Recently I was in suburban Des Plaines in the mid-afternoon on a sunny day, not too cold. I expect such forays, even a few suburbs over, will become much less frequent in the weeks ahead. They already have.
While there, I took the opportunity to visit All Saints Catholic Cemetery & Mausoleum for a few minutes. Such a visit counts, I think, as social distancing. Few other (living) people were there, all of them way off in the distance. I don’t think I came within 200 feet of another living soul.
All Saints is enormous, with two sections straddling N. River Road (US 45), and is just west of the Des Plaines River. It’s also across the road, Central Road, from the Shrine of Our Lady of Guadalupe, which I visited back in 2011.The eastern lobe is the oldest section, opening in 1923. It’s dense with upright stones.
And a handful of private mausoleums.
Curious, I looked up Sherman J. Sexton (1892-1956). In the 19th century, his father founded John Sexton & Co. (Sexton Quality Foods), which evolved into a major Chicago-based national wholesale grocery. Sherman Sexton ran it for much of the 20th century. After much M&A, a corporate descendant is still in the wholesale food business.
Find-A-Grave lists a number of notables buried at All Saints: pro sports players, Congressmen, others.
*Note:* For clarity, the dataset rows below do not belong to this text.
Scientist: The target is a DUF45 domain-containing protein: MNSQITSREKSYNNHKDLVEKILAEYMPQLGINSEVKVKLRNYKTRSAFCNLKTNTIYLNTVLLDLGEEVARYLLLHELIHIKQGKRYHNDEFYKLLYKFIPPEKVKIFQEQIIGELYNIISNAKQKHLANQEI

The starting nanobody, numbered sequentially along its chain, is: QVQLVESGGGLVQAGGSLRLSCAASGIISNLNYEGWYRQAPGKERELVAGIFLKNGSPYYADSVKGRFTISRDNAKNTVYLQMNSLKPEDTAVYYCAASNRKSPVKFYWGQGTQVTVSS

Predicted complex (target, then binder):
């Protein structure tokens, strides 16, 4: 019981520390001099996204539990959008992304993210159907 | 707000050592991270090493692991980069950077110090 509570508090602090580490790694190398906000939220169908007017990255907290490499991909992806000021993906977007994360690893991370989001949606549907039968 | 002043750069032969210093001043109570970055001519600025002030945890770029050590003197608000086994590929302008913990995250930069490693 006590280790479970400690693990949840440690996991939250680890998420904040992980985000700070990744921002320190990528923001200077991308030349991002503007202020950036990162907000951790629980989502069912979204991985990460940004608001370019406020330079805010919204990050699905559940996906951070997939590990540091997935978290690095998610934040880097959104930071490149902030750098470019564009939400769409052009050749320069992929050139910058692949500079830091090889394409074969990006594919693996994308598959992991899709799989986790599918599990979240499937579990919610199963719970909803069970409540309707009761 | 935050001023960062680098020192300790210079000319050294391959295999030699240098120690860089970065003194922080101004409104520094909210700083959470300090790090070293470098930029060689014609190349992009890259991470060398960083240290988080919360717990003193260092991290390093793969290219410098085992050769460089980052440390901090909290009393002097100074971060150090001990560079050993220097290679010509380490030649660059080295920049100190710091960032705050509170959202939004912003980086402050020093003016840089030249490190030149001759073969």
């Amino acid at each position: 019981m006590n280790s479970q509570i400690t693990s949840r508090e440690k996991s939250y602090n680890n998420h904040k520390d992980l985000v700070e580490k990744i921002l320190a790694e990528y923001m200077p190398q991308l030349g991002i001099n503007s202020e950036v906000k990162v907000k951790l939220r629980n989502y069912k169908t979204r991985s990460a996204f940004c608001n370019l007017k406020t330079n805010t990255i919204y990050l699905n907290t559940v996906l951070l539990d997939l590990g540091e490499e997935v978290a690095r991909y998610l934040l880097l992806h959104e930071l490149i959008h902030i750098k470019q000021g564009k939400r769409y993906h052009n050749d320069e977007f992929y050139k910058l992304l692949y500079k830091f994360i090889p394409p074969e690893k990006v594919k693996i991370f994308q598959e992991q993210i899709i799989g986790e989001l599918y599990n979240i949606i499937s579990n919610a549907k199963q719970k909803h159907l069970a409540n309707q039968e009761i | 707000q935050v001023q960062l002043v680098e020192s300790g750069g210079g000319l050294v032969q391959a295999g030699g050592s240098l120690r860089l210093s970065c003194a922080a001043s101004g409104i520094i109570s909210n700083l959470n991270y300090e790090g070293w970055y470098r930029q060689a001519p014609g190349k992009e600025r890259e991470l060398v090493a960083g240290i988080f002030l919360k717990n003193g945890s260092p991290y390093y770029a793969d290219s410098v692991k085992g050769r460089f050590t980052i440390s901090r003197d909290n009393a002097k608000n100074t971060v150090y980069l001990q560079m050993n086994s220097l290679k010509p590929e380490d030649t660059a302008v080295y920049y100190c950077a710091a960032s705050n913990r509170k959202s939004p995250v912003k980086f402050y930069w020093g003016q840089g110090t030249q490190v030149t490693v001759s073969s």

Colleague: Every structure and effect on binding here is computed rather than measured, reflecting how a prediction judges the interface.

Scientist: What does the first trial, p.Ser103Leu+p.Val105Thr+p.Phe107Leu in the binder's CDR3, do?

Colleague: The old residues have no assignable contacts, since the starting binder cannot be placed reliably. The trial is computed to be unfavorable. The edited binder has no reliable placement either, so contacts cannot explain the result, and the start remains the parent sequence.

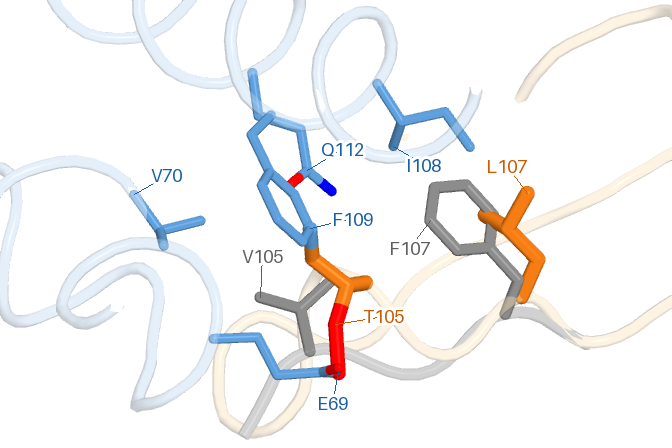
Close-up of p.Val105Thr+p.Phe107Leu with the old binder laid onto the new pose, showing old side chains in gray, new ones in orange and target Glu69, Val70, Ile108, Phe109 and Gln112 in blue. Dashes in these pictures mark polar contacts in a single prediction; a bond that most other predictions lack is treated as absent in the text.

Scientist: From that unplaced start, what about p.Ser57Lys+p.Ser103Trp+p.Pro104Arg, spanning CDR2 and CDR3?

The only one I knew was sportscaster Harry Carey, though I’ve also heard of the band Nine Inch Nails. James Woolley, the group’s keyboardist for a time, reposes at the cemetery. I didn’t come looking for notable graves anyway.
The western section is much larger and includes upright stones, memorials flush with the ground, and a lot of land for expansion.
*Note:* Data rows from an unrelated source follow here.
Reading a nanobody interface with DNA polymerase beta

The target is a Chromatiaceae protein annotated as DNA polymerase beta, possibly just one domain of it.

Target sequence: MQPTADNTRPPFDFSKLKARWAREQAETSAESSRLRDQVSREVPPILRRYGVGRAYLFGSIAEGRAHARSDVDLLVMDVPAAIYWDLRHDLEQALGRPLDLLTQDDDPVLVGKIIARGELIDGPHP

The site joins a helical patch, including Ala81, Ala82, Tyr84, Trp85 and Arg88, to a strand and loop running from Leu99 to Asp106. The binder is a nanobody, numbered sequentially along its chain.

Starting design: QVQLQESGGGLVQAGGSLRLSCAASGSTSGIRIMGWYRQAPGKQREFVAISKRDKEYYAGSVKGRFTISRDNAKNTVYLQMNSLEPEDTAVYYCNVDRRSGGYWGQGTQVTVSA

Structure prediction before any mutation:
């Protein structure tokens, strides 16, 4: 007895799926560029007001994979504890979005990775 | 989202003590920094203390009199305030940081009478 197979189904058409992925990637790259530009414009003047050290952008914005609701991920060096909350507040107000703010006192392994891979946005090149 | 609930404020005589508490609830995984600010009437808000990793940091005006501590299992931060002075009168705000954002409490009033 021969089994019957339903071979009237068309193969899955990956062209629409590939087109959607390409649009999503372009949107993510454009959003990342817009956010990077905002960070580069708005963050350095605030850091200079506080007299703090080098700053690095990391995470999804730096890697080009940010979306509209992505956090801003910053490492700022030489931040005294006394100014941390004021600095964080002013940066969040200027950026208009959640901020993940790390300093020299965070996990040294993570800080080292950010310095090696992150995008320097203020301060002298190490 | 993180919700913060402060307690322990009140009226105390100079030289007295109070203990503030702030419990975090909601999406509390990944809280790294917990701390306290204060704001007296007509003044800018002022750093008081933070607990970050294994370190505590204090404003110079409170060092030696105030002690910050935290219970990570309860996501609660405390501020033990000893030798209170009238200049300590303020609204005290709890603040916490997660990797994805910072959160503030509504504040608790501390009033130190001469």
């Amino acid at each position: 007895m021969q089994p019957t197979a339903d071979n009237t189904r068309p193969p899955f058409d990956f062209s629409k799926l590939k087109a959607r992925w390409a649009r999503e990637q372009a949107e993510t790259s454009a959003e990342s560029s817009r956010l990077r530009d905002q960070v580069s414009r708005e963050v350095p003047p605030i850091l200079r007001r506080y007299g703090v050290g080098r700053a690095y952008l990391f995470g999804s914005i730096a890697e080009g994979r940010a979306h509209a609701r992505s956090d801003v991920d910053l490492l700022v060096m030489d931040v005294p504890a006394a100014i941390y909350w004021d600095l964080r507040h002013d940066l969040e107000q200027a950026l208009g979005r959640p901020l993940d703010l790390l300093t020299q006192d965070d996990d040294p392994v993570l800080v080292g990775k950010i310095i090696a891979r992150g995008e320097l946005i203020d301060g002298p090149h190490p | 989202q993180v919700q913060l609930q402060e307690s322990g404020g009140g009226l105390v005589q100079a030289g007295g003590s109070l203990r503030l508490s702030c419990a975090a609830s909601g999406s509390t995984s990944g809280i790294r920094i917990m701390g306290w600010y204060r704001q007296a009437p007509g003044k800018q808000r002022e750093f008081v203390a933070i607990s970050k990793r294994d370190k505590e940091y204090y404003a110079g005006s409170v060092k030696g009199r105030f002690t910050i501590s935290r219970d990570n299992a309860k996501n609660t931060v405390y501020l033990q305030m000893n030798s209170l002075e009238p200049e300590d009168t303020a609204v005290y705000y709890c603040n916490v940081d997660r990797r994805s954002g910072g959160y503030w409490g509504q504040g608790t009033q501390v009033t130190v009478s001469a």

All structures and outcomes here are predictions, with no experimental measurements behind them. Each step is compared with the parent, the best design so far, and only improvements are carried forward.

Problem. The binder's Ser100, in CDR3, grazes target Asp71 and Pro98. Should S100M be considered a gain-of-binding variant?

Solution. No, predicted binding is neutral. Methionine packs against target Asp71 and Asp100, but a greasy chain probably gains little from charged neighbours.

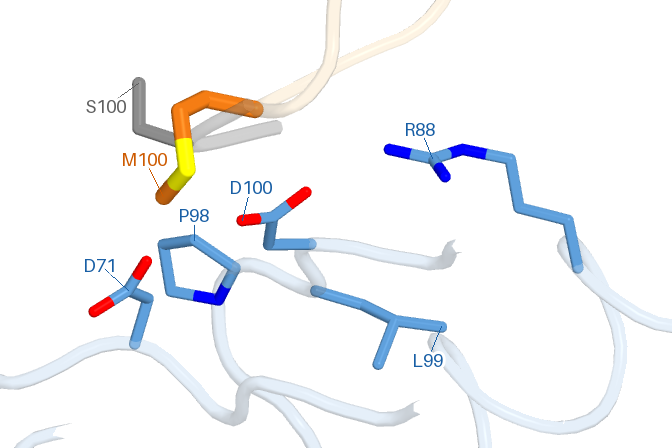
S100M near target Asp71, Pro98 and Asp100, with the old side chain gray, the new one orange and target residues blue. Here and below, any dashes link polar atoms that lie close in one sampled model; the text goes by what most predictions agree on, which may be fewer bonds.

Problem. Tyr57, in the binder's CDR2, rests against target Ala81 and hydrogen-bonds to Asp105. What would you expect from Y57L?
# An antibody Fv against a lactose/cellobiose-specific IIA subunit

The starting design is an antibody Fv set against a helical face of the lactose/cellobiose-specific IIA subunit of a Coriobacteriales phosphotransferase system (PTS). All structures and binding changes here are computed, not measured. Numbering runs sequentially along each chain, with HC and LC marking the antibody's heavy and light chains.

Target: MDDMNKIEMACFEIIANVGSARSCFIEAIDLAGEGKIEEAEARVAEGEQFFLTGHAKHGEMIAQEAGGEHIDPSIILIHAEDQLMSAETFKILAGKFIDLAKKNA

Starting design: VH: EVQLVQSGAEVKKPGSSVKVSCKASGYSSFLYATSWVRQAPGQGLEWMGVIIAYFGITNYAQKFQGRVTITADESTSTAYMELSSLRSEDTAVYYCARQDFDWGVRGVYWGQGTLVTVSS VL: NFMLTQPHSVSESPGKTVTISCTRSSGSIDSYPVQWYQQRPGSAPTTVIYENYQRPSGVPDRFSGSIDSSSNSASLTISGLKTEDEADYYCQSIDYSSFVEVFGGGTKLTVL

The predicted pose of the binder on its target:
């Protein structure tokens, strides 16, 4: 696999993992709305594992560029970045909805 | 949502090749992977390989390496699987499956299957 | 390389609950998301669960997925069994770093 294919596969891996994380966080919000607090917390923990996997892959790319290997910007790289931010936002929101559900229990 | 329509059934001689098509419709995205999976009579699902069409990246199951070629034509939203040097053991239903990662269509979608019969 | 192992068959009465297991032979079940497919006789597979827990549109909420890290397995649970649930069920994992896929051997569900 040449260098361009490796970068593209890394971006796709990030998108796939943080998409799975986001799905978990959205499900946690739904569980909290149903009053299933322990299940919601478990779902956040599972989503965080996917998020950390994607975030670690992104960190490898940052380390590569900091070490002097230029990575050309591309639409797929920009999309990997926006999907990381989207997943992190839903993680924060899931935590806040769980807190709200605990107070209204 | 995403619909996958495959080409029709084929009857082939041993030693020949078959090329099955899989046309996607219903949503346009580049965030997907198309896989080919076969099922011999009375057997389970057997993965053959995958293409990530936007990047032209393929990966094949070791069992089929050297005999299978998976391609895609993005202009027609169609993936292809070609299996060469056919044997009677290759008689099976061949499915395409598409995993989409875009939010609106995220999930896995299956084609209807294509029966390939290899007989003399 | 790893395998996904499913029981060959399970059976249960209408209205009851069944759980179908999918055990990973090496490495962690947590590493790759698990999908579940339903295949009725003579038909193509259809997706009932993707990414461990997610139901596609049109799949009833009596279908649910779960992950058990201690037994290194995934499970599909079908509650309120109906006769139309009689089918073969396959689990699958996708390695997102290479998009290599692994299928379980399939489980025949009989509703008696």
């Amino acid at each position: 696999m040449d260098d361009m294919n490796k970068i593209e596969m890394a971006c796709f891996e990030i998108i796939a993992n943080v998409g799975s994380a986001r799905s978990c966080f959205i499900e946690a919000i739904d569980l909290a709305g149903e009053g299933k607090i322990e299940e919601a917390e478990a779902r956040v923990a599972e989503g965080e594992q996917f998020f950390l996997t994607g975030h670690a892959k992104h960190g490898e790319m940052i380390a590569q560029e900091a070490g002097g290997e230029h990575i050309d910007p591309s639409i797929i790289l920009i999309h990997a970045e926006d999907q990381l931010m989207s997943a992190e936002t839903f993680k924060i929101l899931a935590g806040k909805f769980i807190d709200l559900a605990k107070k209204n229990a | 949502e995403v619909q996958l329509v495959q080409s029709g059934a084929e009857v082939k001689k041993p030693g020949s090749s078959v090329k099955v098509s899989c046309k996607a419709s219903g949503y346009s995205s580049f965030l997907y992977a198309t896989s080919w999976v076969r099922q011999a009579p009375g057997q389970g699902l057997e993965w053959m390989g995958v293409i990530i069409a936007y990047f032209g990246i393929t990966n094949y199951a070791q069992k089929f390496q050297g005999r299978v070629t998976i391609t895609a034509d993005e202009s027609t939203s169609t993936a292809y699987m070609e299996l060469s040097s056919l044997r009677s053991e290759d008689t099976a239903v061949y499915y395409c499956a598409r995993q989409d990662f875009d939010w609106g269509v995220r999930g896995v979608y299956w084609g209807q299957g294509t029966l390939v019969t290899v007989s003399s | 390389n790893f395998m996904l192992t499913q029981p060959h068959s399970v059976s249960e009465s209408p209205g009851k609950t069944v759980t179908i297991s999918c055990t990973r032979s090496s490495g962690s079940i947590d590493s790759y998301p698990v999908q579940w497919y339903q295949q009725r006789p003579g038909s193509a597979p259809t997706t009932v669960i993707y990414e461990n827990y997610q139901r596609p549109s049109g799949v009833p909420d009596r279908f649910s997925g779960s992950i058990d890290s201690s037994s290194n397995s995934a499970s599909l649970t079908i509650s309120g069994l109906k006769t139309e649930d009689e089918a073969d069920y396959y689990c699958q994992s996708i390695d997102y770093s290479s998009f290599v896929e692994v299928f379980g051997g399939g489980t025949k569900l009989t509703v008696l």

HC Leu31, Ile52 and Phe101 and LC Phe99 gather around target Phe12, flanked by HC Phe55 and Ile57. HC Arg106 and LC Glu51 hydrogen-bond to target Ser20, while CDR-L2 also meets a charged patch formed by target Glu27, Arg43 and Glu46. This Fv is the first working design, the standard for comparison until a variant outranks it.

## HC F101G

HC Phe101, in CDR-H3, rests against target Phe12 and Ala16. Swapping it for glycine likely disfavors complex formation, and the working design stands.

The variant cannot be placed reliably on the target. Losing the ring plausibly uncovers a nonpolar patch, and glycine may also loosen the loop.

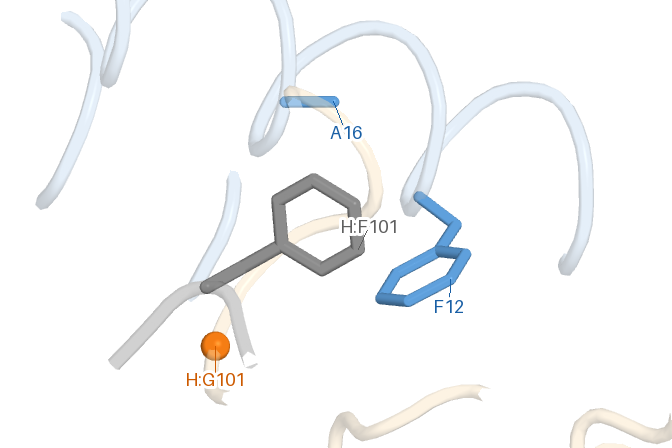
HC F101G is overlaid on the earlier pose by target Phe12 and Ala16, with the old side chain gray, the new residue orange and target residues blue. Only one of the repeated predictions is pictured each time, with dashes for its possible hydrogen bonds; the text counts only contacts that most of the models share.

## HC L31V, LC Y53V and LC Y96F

Along with statues of Jesus and saints and other figures.
The archdiocese must have seen which way the demographic wind was blowing in the 1950s, namely to the suburbs, and so acquired a lot more land for the cemetery while the getting was good. The western section opened in 1954.
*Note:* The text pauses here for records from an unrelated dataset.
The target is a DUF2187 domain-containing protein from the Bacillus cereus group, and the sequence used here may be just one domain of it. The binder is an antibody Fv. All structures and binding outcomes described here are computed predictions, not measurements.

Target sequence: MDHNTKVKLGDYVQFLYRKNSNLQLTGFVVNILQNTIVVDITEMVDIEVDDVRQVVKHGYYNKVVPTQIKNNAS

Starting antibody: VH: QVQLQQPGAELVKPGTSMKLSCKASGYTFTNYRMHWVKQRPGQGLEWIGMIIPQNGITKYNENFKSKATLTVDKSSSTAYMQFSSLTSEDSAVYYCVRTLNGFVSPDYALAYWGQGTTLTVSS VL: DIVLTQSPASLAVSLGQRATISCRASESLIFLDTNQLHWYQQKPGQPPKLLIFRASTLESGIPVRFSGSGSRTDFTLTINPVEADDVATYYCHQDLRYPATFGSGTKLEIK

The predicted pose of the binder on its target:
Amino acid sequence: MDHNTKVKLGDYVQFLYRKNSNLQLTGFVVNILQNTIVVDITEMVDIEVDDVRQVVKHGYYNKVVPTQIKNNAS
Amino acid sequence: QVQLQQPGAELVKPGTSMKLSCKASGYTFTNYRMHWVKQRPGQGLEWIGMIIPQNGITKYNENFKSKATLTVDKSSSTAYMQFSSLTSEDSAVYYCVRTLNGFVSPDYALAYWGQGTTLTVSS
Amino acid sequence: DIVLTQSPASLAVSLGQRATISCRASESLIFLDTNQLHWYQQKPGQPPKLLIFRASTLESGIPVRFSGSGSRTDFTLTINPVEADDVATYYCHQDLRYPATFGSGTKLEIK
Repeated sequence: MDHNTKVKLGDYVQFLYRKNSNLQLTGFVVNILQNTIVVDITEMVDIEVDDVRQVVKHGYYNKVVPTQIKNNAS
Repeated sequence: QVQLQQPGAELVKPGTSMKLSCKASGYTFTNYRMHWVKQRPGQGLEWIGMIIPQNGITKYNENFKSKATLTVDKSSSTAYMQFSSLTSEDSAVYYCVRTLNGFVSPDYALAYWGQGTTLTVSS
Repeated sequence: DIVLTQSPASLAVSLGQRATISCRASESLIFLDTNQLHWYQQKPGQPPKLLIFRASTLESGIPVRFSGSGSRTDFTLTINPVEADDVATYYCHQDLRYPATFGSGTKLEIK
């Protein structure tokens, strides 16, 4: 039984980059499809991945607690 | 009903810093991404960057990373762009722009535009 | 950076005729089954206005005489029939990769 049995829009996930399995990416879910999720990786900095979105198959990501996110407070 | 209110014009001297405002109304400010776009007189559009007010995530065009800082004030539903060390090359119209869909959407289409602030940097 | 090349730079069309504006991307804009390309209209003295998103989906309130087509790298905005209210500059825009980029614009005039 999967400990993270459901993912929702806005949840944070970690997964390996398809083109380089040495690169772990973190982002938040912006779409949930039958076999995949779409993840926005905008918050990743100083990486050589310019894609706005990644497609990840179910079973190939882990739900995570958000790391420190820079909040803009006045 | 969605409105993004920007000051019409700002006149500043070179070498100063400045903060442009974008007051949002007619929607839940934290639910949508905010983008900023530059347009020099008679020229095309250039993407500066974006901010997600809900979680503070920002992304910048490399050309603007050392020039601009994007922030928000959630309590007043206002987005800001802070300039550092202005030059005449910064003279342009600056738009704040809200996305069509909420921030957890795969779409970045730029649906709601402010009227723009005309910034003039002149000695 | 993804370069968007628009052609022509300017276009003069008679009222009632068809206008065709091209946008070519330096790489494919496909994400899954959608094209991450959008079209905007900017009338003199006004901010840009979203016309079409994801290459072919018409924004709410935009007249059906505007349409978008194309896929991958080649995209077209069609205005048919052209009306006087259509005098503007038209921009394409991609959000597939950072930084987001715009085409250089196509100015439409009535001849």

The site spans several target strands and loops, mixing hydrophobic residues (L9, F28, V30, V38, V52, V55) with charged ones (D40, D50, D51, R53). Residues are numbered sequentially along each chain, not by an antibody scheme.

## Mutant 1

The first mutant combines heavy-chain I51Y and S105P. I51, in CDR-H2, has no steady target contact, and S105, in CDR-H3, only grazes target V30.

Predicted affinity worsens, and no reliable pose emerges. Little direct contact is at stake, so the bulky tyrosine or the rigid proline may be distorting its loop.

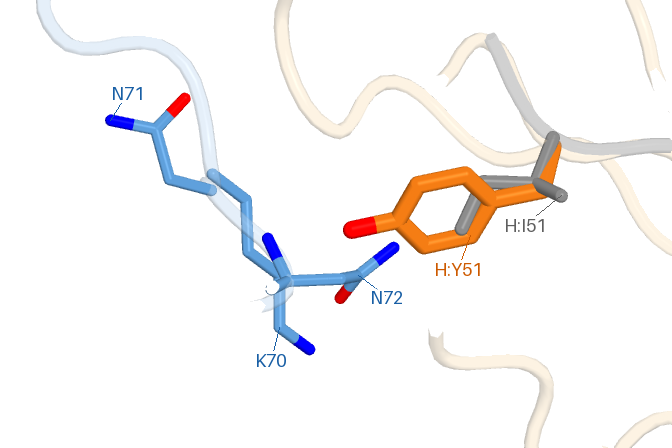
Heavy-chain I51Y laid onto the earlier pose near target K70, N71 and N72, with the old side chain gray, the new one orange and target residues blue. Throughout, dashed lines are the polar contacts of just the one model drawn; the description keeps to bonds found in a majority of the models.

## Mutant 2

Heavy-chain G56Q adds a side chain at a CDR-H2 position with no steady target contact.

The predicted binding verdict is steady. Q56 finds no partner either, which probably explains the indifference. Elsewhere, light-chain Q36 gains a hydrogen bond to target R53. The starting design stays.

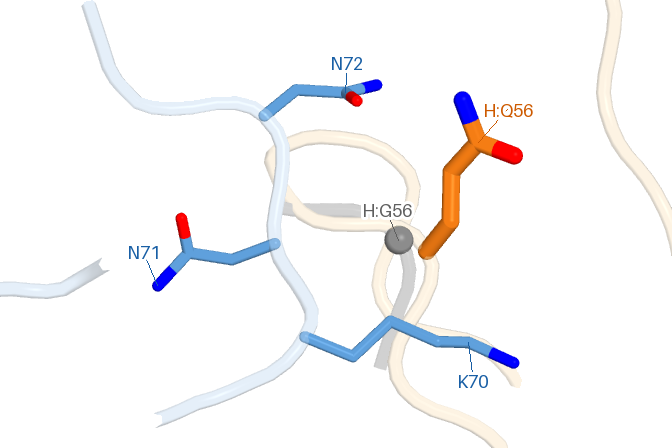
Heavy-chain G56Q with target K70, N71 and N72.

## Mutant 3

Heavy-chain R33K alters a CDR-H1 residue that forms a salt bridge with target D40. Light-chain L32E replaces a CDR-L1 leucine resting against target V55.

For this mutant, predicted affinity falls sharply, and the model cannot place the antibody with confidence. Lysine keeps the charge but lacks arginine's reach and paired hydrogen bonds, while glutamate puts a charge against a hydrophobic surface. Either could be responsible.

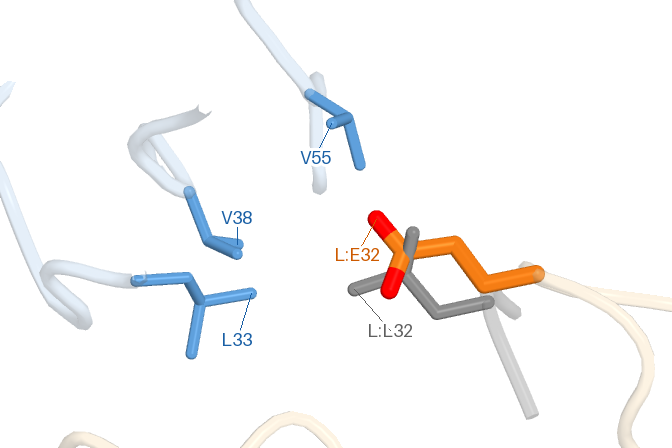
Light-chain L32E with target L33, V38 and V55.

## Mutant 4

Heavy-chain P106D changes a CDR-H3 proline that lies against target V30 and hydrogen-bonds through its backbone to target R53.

The ’70s-vintage community mausoleum, like the cemetery itself, is large. I don’t know that I’ve seen a larger one. It includes a number of wings and looks something like a NASA office building.
I didn’t go inside, but I did take a look at the statues lined up outside. Place of prominence is for Jesus. At least, I’m pretty sure that’s Him.
Six Apostles line up on either side of Jesus.Not long before I left, I drove to one of the edges of the western section, past graves that were clearly for children. Three people were standing there. I drove on and parked at some distance from them, to take a look at St. Benedict, pictured above.
When returning to my car, I looked back in their direction.
They had released balloons into the sky.